▶ Input for this task:
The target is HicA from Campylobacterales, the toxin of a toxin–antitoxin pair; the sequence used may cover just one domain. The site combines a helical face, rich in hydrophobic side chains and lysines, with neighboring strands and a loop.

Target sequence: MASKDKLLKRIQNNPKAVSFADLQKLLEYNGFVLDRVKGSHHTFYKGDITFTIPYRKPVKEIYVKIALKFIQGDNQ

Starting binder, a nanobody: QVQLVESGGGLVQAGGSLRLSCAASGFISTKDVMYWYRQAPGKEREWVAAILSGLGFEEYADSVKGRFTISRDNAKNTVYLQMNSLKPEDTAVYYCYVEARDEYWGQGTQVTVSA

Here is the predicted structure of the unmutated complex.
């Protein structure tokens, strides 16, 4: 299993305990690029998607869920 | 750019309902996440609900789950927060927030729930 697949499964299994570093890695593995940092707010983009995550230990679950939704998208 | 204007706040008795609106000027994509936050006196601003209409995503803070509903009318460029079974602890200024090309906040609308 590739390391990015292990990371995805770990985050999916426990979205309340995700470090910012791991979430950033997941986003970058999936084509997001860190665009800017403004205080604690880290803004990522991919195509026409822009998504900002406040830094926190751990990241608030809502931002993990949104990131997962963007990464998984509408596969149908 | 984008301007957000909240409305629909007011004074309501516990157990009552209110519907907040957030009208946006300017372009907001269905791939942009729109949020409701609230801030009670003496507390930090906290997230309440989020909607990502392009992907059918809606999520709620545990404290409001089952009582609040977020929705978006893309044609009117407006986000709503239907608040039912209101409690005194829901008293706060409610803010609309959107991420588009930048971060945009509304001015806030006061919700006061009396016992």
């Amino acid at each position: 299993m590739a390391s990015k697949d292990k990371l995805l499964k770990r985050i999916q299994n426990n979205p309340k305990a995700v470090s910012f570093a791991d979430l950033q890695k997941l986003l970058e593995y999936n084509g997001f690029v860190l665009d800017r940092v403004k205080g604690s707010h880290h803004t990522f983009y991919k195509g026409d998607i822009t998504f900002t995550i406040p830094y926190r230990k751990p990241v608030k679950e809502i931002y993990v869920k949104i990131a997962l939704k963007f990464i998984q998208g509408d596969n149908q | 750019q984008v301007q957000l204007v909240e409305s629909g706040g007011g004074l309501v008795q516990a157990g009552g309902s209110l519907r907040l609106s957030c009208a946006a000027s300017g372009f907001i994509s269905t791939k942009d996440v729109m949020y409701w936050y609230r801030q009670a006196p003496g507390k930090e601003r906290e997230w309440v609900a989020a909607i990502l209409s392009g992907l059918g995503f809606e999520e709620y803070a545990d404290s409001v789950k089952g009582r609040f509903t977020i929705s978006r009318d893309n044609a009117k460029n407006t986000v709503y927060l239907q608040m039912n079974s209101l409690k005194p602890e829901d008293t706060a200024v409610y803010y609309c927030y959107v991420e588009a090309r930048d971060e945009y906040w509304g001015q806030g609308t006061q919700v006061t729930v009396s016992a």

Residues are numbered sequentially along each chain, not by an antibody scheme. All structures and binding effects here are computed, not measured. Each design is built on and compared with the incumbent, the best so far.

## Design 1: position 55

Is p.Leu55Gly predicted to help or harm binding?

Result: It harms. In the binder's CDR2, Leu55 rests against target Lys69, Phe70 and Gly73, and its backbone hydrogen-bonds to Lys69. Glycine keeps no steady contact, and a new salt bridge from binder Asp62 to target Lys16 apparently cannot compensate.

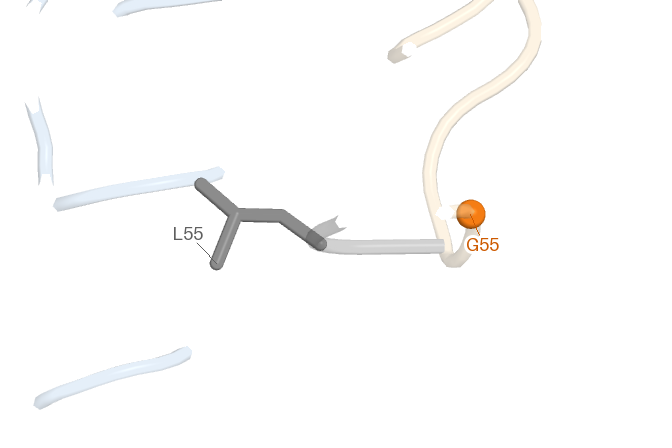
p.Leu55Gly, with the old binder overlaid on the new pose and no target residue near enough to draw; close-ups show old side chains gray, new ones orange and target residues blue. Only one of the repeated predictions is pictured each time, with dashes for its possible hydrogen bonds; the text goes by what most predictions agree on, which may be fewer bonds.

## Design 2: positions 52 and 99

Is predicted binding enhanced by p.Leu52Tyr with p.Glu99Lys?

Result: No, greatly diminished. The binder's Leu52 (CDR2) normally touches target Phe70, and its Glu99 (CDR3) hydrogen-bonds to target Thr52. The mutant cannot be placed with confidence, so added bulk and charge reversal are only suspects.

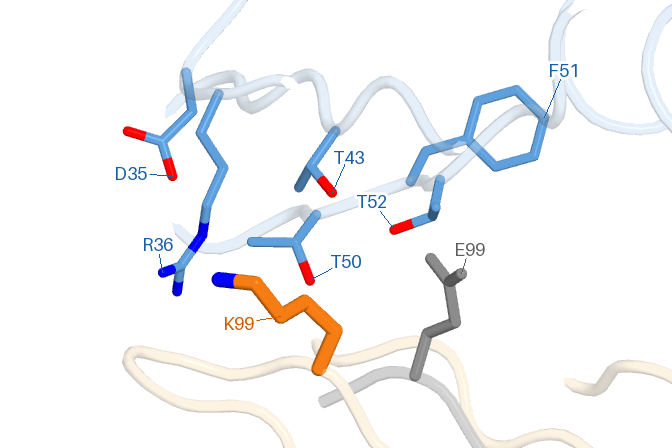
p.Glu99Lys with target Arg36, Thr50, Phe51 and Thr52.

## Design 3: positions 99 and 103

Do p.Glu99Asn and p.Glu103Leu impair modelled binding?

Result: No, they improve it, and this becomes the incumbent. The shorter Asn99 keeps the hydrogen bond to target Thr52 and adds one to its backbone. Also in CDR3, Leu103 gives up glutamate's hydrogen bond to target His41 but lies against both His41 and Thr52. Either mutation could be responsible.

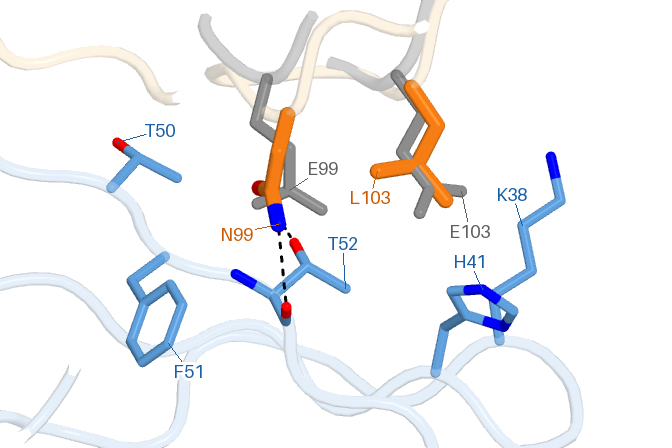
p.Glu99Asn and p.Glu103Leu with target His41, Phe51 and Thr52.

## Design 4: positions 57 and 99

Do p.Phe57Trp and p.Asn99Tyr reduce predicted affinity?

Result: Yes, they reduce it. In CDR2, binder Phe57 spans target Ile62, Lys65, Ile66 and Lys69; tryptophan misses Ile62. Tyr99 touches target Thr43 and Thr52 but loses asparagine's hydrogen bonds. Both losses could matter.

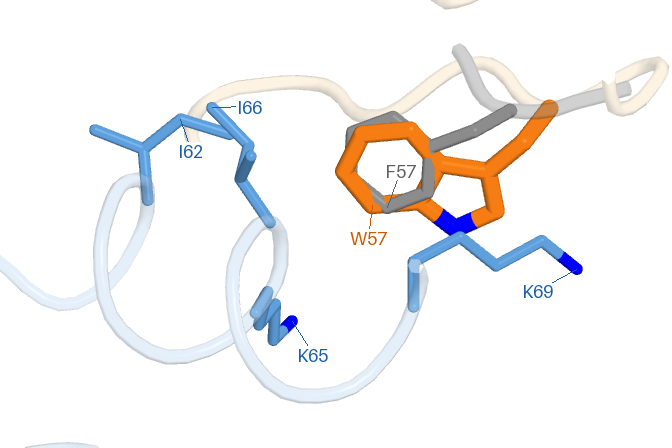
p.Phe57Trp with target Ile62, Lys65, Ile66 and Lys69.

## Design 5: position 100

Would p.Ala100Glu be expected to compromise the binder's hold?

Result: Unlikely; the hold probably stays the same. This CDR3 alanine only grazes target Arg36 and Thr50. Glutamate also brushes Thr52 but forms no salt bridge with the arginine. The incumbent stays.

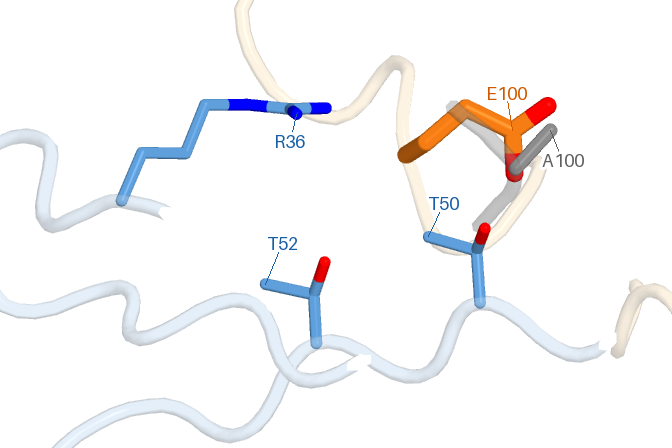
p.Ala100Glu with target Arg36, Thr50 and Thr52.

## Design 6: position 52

▶ Task item: Wherever the word "they" turns up in the material, copy the whole line.

▶ Output:
Result: No, they improve it, and this becomes the incumbent. The shorter Asn99 keeps the hydrogen bond to target Thr52 and adds one to its backbone. Also in CDR3, Leu103 gives up glutamate's hydrogen bond to target His41 but lies against both His41 and Thr52. Either mutation could be responsible.
Result: Yes, they reduce it. In CDR2, binder Phe57 spans target Ile62, Lys65, Ile66 and Lys69; tryptophan misses Ile62. Tyr99 touches target Thr43 and Thr52 but loses asparagine's hydrogen bonds. Both losses could matter.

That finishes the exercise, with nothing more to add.